- TASK:
Would you please copy each line of the data in which the string "together" occurs?

- SUPPLIED RECORDS:
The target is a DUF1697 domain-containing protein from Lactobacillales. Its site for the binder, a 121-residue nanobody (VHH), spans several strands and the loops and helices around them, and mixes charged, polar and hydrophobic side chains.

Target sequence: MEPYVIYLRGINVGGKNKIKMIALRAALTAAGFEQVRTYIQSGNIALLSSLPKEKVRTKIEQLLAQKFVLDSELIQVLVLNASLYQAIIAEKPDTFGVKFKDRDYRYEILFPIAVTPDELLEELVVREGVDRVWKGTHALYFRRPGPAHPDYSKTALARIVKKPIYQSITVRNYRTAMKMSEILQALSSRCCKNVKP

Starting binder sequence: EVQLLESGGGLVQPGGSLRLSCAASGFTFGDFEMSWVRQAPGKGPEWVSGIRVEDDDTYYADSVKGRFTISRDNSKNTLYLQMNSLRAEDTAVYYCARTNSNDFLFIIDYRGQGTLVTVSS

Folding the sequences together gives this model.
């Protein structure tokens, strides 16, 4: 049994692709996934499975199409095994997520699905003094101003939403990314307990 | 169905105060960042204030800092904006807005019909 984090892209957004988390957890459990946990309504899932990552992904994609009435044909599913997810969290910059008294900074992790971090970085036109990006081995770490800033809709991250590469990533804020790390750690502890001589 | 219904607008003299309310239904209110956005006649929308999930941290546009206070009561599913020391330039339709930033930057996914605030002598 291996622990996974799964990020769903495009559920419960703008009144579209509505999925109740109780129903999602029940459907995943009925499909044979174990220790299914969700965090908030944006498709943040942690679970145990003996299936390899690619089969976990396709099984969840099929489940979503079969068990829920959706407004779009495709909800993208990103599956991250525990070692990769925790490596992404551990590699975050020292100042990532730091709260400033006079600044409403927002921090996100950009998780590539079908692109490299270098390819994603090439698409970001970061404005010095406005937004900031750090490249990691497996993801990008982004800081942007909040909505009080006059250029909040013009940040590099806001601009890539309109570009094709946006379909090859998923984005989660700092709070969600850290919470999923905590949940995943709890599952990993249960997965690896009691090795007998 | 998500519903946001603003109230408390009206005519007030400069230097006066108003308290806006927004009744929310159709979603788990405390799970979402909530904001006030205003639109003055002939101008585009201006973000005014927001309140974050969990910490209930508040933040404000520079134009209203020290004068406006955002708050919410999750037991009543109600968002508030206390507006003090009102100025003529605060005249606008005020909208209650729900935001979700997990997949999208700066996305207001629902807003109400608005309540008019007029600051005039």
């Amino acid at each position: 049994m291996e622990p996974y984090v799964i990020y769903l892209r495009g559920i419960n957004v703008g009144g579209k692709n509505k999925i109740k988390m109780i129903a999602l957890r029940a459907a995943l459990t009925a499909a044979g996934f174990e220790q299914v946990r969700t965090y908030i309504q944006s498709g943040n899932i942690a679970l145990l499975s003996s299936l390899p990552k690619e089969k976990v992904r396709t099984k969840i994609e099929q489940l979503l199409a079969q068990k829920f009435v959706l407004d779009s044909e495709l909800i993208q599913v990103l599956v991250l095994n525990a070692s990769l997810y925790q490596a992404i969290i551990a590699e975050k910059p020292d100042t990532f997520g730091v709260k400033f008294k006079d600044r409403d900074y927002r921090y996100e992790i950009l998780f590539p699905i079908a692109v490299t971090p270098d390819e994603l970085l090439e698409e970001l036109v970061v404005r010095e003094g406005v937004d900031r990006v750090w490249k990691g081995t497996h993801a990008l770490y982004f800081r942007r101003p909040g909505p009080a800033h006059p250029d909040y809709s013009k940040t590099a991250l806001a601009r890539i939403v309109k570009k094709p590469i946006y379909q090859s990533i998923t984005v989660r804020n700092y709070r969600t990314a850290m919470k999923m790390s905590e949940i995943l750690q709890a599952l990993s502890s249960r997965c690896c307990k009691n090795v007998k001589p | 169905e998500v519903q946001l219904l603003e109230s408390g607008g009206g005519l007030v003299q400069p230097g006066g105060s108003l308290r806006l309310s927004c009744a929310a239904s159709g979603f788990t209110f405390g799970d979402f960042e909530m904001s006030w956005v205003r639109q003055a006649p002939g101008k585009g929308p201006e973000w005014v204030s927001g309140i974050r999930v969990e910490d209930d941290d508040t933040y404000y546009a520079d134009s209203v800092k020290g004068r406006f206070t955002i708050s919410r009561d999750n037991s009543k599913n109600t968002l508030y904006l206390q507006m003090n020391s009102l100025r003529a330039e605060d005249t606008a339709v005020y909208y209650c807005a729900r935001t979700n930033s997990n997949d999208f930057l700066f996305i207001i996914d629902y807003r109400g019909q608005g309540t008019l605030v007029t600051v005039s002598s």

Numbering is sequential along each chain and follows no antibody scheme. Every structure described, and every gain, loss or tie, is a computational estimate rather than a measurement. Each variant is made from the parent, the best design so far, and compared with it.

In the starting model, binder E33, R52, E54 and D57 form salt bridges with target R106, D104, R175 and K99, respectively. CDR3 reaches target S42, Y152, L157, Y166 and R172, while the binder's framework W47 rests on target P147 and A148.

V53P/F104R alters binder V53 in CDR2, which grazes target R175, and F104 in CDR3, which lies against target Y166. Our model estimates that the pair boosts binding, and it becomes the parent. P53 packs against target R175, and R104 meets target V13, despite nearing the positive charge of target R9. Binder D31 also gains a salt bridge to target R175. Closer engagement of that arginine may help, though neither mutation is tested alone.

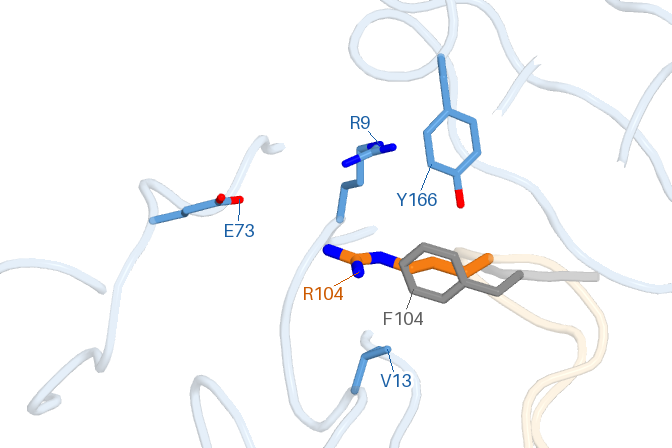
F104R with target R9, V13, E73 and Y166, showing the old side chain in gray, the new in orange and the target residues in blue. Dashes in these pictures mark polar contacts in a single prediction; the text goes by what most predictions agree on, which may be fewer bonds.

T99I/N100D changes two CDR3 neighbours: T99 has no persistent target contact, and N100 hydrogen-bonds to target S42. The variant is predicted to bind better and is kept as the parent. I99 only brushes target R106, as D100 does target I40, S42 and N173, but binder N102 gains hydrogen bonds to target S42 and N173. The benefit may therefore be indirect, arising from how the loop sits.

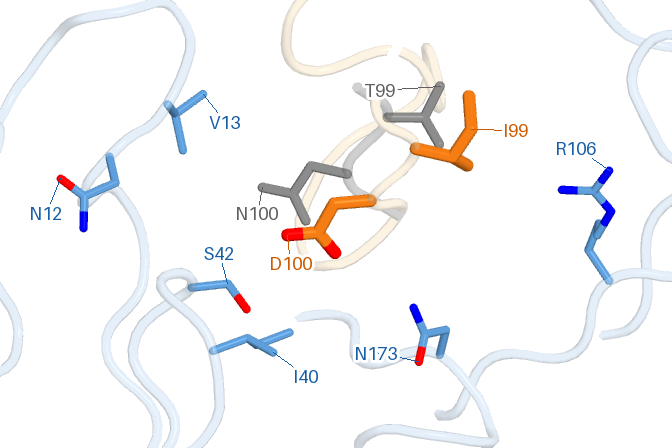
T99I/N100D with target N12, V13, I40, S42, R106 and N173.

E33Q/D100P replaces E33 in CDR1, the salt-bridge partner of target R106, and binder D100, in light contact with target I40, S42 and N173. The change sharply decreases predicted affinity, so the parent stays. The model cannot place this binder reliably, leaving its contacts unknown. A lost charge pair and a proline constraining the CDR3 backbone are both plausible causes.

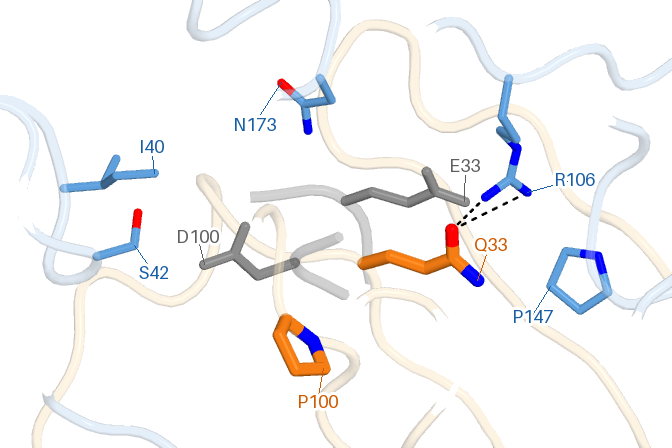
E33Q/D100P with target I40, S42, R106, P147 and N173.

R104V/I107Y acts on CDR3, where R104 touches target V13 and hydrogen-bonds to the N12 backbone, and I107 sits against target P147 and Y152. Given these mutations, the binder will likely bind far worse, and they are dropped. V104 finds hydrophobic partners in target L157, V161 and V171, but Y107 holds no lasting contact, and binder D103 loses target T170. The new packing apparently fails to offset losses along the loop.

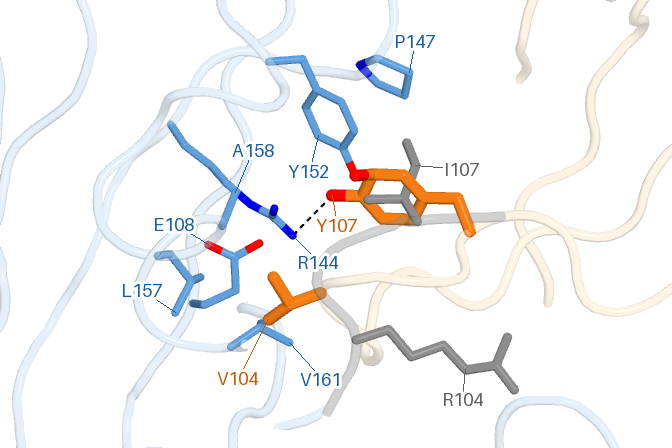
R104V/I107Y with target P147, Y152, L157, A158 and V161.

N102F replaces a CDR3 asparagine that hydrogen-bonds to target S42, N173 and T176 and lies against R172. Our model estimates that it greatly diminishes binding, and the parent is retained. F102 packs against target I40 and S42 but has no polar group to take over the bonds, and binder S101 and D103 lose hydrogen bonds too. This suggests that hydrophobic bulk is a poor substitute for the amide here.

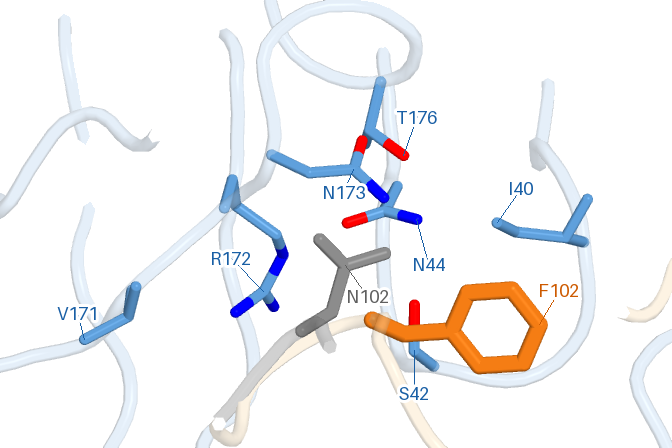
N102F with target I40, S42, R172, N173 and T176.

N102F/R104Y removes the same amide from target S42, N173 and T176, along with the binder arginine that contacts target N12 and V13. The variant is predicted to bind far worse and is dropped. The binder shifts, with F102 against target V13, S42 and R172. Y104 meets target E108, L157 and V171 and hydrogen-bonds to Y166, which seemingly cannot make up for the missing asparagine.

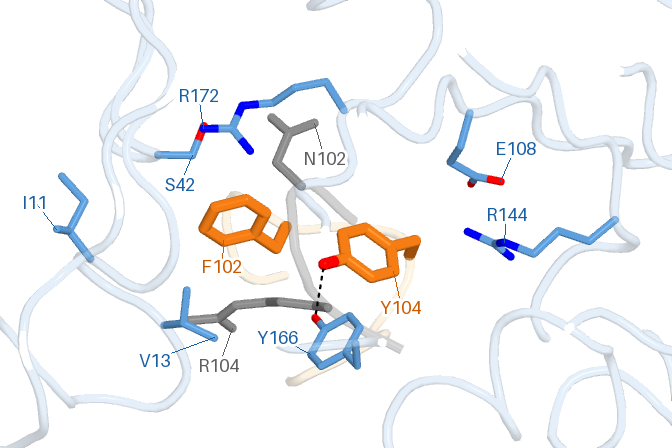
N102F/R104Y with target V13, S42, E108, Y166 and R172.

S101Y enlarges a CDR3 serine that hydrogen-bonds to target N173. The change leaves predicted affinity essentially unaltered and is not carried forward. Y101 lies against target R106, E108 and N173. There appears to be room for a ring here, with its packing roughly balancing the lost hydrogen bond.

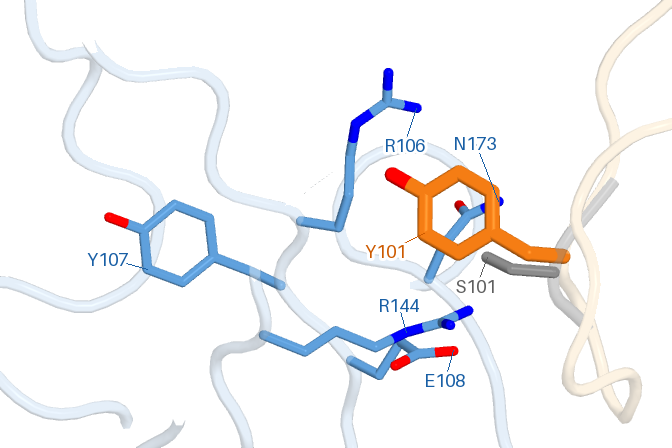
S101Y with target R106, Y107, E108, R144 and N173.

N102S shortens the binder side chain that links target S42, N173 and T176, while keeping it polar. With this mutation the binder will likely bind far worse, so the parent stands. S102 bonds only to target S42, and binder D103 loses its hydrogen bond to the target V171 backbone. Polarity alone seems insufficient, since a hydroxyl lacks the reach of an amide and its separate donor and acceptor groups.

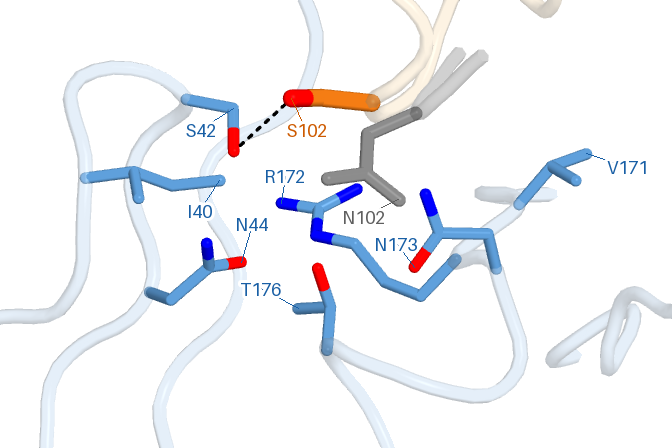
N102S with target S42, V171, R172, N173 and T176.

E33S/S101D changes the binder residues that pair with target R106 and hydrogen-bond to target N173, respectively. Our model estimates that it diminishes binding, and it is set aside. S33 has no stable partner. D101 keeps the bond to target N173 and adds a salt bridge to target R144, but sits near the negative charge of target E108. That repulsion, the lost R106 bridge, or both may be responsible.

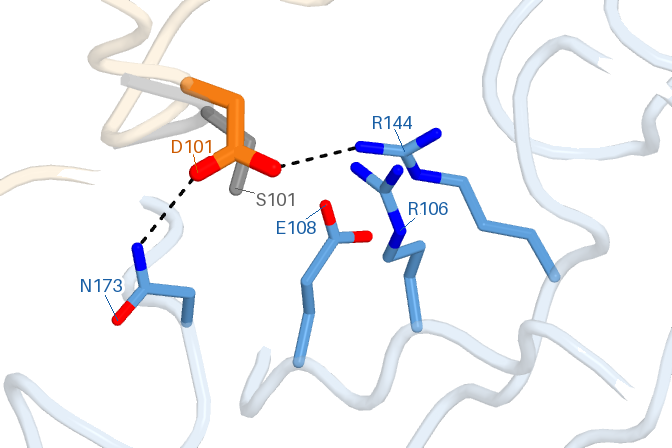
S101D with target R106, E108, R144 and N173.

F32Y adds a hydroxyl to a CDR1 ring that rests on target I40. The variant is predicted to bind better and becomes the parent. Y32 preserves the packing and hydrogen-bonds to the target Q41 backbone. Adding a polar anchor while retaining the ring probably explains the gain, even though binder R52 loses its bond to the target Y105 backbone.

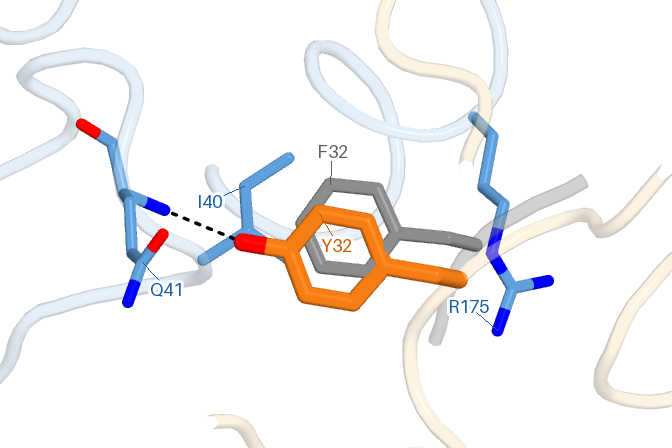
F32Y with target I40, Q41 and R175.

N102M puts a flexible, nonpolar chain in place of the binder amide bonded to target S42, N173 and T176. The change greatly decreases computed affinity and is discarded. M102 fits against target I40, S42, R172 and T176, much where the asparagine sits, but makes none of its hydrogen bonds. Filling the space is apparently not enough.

==

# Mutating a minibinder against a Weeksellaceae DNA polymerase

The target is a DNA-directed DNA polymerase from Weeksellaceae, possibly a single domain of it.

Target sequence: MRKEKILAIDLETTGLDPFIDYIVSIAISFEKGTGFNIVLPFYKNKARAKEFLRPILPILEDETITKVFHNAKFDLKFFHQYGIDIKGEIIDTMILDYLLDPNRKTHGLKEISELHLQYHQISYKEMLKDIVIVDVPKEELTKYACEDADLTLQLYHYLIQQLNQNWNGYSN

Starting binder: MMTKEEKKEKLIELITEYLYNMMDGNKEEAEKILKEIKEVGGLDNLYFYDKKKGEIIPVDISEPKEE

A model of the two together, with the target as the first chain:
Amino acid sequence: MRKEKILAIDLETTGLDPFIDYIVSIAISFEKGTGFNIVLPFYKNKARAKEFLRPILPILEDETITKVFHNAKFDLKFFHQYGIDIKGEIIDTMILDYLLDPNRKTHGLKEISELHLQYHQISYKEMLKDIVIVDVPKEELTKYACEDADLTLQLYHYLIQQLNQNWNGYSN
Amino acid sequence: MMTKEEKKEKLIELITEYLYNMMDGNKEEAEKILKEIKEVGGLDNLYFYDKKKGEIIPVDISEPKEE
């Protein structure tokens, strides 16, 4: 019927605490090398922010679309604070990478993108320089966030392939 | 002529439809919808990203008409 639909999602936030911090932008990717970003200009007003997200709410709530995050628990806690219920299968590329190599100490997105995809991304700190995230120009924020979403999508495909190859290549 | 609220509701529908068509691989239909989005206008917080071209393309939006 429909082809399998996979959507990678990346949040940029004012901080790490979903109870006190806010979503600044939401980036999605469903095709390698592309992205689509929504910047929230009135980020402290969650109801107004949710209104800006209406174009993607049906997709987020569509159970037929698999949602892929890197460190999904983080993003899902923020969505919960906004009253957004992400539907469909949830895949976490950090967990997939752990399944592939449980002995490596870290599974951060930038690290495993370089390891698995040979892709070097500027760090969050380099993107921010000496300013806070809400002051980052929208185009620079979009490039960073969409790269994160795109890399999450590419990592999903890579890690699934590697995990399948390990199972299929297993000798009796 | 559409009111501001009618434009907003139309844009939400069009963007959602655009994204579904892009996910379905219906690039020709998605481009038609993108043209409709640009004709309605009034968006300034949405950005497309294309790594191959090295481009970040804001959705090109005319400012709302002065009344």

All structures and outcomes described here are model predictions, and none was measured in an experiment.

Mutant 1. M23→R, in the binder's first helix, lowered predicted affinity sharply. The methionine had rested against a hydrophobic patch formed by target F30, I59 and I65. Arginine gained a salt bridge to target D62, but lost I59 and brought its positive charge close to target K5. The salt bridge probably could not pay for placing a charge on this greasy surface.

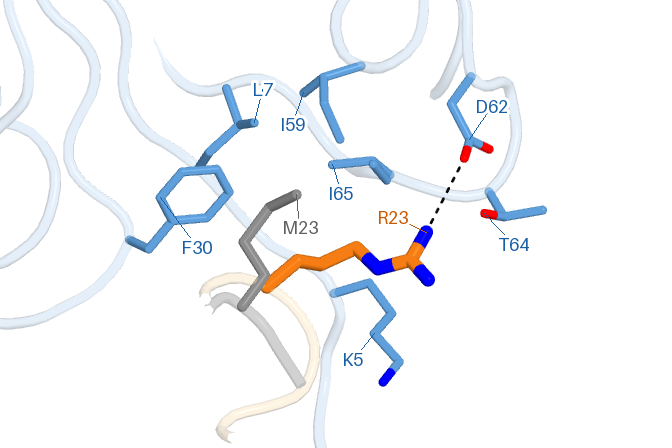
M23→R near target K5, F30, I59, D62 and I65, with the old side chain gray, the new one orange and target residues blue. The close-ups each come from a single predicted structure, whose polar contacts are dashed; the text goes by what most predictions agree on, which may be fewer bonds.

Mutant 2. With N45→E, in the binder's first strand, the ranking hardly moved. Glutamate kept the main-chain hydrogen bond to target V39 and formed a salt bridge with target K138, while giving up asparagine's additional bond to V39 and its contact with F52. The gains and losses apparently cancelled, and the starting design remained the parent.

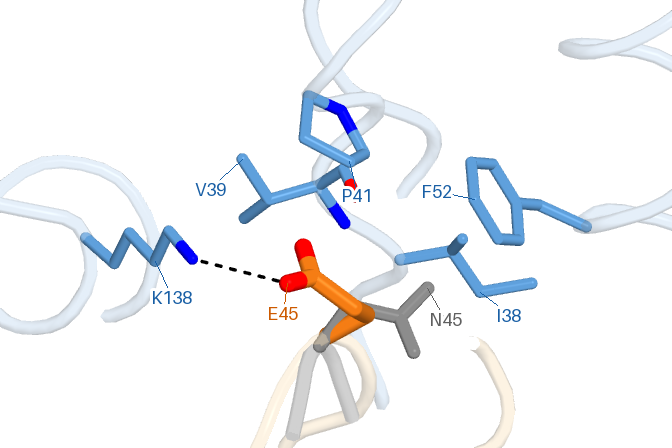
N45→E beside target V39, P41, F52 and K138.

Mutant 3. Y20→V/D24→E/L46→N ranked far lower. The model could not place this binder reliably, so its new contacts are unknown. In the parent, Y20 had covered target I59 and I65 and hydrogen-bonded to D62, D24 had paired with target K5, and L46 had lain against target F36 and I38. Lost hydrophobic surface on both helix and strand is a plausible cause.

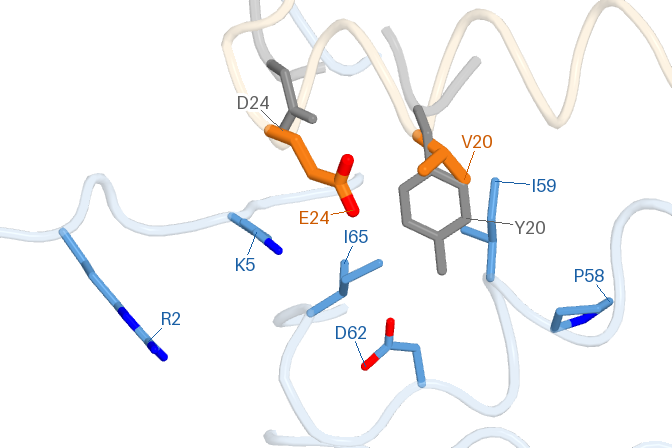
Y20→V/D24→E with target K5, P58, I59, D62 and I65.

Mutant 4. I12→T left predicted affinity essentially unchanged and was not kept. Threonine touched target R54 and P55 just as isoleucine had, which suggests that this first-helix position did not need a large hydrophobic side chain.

- ANSWER BOX:
Folding the sequences together gives this model.
A model of the two together, with the target as the first chain:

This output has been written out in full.